> **What the exercise asks**: Look below for the line that has "All structures here, and". Set down the lines from there through the line that has "Modeller: Yes, it", exactly as written.

> **Dataset excerpts**:

_ _ _ _ _

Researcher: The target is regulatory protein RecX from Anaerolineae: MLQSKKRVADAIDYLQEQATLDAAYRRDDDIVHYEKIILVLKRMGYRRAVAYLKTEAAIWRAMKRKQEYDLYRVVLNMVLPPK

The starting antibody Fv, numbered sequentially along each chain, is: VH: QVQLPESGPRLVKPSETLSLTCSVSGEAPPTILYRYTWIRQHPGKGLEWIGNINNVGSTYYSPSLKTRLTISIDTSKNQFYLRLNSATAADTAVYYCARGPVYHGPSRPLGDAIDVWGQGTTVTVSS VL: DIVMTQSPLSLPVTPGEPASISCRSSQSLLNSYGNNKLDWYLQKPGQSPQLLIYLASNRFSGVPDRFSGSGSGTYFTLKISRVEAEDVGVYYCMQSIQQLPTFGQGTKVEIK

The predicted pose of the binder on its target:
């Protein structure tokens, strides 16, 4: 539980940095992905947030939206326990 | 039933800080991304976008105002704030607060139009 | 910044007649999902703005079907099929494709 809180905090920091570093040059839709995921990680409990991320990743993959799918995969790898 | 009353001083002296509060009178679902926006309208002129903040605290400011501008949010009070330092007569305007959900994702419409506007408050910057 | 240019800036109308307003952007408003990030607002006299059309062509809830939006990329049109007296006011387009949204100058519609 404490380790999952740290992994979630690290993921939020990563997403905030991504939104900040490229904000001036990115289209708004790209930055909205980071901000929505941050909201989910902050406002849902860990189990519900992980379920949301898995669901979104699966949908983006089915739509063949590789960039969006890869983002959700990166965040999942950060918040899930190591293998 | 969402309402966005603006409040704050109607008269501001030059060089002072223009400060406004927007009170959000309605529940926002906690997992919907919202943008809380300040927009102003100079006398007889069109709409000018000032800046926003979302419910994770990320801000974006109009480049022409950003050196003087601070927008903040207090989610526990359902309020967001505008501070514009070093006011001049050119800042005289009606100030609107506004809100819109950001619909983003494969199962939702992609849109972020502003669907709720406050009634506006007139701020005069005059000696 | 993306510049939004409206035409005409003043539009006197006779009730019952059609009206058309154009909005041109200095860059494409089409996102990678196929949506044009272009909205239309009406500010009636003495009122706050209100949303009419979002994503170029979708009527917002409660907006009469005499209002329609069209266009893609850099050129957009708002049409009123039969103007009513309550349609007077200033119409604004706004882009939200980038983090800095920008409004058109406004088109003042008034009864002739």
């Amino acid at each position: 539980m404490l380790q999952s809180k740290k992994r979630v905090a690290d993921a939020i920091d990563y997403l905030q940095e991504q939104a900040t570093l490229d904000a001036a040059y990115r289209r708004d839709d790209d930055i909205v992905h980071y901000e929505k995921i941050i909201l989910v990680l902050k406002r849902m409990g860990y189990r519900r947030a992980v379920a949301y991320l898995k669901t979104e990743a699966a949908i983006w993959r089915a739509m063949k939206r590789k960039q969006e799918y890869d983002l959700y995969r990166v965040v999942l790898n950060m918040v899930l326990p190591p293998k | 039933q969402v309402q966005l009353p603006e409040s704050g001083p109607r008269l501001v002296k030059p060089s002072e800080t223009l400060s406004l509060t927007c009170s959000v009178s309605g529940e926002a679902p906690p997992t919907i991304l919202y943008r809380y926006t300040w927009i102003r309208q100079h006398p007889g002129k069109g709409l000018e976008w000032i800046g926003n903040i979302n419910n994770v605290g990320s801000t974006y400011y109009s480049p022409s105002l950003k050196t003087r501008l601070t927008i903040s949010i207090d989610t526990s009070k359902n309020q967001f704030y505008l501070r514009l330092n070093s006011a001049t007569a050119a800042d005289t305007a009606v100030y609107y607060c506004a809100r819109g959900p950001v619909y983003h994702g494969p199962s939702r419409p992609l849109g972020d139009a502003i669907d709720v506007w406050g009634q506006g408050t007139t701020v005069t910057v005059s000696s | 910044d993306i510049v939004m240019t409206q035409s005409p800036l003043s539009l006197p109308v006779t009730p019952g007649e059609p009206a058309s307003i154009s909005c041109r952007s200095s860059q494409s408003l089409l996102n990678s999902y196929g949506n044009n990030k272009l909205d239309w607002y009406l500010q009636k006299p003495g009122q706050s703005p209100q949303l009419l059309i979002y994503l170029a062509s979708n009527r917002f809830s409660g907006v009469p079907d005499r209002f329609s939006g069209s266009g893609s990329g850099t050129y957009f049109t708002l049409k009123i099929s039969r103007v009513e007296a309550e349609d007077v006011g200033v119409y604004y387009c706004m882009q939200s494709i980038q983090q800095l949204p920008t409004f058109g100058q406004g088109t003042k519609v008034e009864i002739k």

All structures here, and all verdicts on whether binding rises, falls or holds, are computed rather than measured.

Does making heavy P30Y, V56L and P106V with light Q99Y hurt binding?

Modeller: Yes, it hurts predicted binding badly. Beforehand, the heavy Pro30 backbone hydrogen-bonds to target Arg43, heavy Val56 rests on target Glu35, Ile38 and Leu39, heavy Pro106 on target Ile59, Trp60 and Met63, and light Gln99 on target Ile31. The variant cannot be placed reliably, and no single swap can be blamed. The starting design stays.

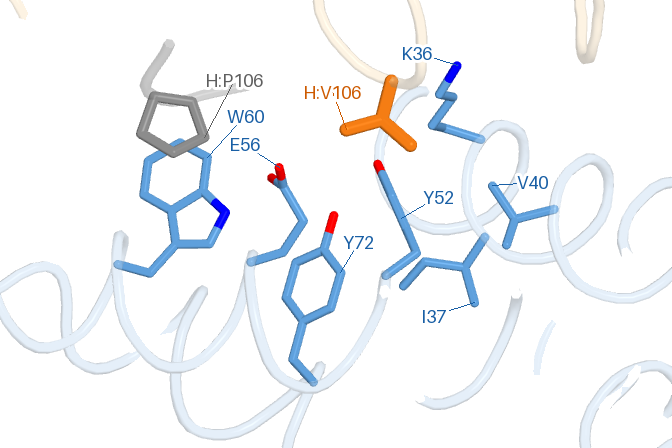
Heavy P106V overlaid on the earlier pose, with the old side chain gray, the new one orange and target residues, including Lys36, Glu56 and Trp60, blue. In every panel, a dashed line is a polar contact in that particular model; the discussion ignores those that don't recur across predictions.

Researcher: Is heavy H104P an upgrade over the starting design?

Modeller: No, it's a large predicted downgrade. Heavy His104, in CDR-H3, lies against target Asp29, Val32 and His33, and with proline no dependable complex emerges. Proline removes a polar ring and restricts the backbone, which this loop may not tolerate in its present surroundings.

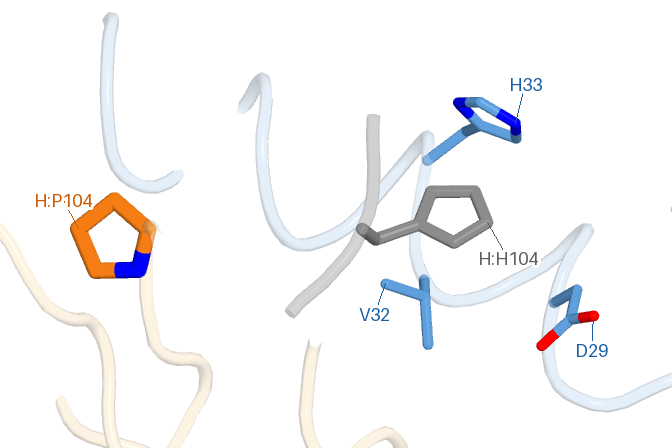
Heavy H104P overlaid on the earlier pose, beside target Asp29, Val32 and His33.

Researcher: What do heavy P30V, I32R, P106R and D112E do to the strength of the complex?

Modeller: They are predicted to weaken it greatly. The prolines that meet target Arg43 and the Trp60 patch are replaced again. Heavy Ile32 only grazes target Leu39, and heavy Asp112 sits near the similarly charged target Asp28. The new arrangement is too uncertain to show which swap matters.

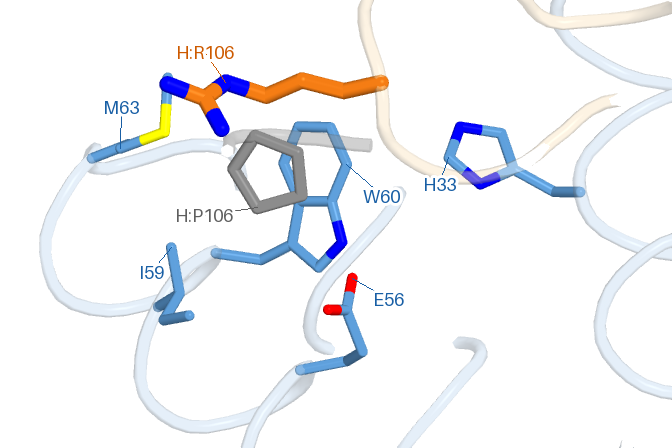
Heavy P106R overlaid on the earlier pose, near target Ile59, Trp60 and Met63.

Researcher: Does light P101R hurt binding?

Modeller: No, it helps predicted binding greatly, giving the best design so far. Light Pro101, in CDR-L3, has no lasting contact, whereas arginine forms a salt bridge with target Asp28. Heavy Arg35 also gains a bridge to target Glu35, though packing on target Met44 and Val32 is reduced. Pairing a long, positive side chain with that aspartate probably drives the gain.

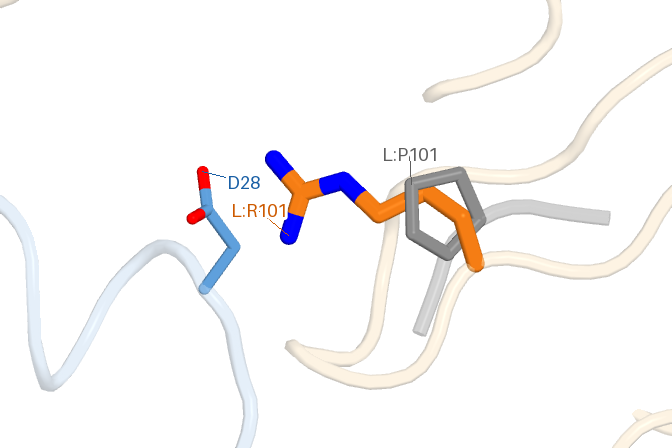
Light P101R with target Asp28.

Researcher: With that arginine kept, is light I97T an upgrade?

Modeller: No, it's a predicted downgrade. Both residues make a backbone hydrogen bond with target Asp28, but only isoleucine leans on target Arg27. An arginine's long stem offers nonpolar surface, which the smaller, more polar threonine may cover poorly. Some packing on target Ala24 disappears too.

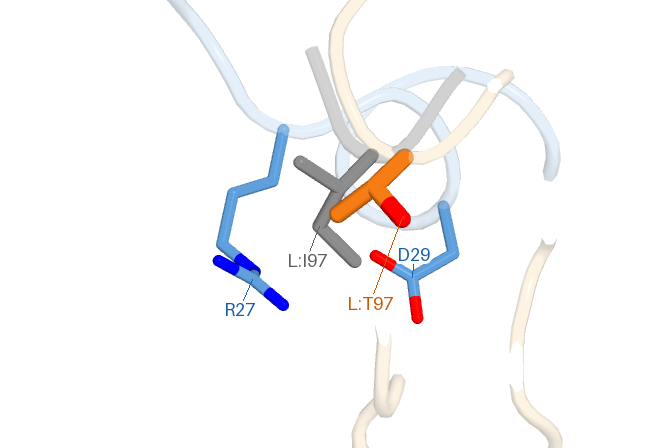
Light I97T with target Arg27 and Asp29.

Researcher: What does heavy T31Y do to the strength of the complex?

_ _ _ _ _

> **Solution to this exercise**:
All structures here, and all verdicts on whether binding rises, falls or holds, are computed rather than measured.

Does making heavy P30Y, V56L and P106V with light Q99Y hurt binding?

Modeller: Yes, it hurts predicted binding badly. Beforehand, the heavy Pro30 backbone hydrogen-bonds to target Arg43, heavy Val56 rests on target Glu35, Ile38 and Leu39, heavy Pro106 on target Ile59, Trp60 and Met63, and light Gln99 on target Ile31. The variant cannot be placed reliably, and no single swap can be blamed. The starting design stays.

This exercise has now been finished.